» Multiple Datacenters

» Basic Federation with the WAN Gossip Pool

One of the key features of Consul is its support for multiple datacenters. The architecture of Consul is designed to promote a low coupling of datacenters so that connectivity issues or failure of any datacenter does not impact the availability of Consul in other datacenters. This means each datacenter runs independently, each having a dedicated group of servers and a private LAN gossip pool.

In general, data is not replicated between different Consul datacenters. When a request is made for a resource in another datacenter, the local Consul servers forward an RPC request to the remote Consul servers for that resource and return the results. If the remote datacenter is not available, then those resources will also not be available, but that won't otherwise affect the local datacenter. There are some special situations where a limited subset of data can be replicated, such as with Consul's built-in ACL replication capability, or external tools like consul-replicate.

This guide covers the basic form of federating Consul clusters using a single WAN gossip pool, interconnecting all Consul servers. Consul Enterprise version 0.8.0 added support for an advanced multiple datacenter capability. Please see the Advanced Federation Guide for more details.

» Getting Started

To get started, follow the bootstrapping guide to start each datacenter. After bootstrapping, we should have two datacenters now which we can refer to as dc1 and dc2. Note that datacenter names are opaque to Consul; they are simply labels that help human operators reason about the Consul clusters.

To query the known WAN nodes, we use the members command with the -wan parameter:

$ consul members -wan

This will provide a list of all known members in the WAN gossip pool. This should only contain server nodes. Client nodes send requests to a datacenter-local server, so they do not participate in WAN gossip. Client requests are forwarded by local servers to a server in the target datacenter as necessary.

The next step is to ensure that all the server nodes join the WAN gossip pool (include all the servers in all the datacenters):

$ consul join -wan <server 1> <server 2> ...

The join command is used with the -wan flag to indicate we are attempting to join a server in the WAN gossip pool.
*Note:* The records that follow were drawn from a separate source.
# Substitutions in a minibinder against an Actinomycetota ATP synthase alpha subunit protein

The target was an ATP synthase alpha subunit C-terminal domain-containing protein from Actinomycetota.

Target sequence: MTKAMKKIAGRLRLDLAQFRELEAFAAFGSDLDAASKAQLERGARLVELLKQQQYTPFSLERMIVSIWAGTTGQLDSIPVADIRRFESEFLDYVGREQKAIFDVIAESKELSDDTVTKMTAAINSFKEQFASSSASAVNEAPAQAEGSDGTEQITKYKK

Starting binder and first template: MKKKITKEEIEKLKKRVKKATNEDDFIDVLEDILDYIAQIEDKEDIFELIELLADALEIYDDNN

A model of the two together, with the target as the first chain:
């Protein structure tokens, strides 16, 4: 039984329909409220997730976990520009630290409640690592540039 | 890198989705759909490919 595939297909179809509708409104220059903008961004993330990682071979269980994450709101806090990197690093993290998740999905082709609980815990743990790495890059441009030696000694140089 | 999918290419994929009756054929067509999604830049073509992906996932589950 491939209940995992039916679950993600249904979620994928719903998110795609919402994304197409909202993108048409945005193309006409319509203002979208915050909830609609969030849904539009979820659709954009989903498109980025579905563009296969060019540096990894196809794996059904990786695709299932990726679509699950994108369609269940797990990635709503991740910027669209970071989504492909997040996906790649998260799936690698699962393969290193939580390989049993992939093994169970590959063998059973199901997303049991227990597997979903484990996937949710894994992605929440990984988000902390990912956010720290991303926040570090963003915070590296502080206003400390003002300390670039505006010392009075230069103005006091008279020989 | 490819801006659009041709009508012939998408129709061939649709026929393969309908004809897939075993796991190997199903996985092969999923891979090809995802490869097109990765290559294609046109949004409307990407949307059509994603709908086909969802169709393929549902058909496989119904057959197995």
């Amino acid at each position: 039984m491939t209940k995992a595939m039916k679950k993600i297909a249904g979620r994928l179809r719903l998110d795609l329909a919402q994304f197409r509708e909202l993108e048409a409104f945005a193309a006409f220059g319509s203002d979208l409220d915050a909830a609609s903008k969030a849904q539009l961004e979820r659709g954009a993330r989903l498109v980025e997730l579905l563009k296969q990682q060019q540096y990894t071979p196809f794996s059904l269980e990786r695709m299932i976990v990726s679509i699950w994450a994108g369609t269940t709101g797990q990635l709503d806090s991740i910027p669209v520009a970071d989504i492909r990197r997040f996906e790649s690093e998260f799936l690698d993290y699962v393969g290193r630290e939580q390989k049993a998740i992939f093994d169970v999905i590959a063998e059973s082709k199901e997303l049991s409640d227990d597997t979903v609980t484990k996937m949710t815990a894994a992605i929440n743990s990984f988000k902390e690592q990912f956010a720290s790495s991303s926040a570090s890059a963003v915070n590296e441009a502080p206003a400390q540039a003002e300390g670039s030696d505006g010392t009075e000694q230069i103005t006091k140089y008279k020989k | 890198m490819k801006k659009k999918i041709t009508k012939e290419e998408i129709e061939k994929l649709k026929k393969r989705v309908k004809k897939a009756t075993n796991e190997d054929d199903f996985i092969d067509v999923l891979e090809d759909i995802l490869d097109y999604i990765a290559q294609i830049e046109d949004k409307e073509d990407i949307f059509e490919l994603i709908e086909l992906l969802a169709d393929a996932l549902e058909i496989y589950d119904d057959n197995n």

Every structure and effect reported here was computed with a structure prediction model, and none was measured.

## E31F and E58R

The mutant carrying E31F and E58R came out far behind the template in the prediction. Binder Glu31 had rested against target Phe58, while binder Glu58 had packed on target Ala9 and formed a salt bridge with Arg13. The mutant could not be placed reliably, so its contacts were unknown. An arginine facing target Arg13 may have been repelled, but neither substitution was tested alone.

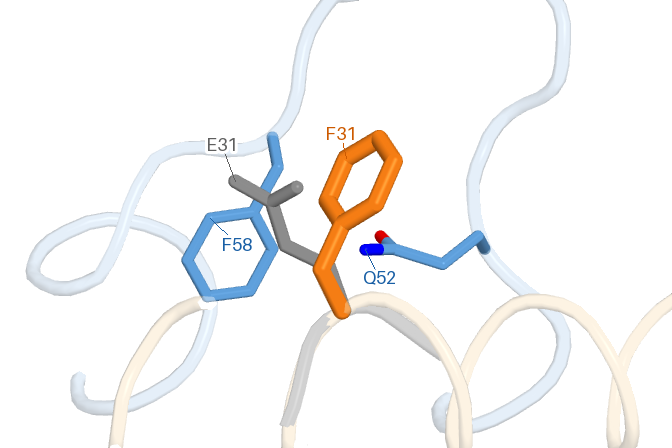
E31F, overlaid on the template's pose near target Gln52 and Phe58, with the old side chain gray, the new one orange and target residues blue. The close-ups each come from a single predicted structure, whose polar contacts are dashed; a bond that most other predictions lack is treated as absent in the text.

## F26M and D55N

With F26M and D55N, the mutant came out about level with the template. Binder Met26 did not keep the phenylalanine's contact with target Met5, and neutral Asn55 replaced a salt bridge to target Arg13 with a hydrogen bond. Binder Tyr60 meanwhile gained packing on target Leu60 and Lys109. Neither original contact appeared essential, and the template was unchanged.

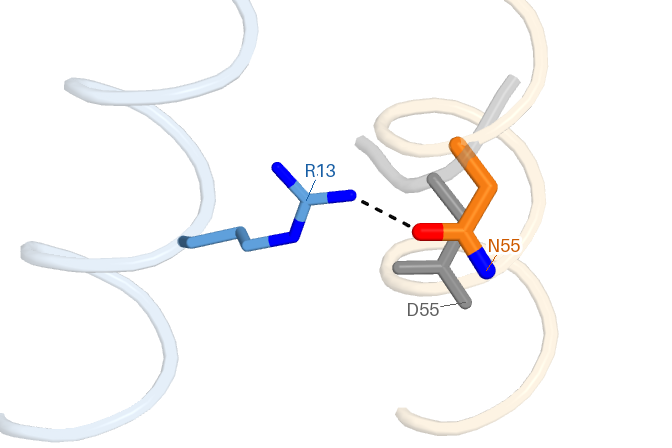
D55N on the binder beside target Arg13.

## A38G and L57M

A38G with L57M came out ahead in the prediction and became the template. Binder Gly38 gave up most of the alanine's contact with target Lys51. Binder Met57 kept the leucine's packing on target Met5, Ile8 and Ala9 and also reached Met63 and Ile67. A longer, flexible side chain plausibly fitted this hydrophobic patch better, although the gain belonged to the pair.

As with LAN gossip, you only need to join a single existing member, and the gossip protocol will be used to exchange information about all known members. For the initial setup, however, each server will only know about itself and must be added to the cluster. Consul 0.8.0 added WAN join flooding, so if one Consul server in a datacenter joins the WAN, it will automatically join the other servers in its local datacenter that it knows about via the LAN.

Once the join is complete, the members command can be used to verify that all server nodes gossiping over WAN.

We can also verify that both datacenters are known using the HTTP Catalog API:

$ curl http://localhost:8500/v1/catalog/datacenters
["dc1", "dc2"]

As a simple test, you can try to query the nodes in each datacenter:

$ curl http://localhost:8500/v1/catalog/nodes?dc=dc1
$ curl http://localhost:8500/v1/catalog/nodes?dc=dc2

In order to persist the join information, the following can be added to the consul configuration in each of the server nodes in the cluster. For example, in dc1 server nodes: ... "retry_join_wan":[ "dc2-server-1", ... "dc2-server-N" ], ...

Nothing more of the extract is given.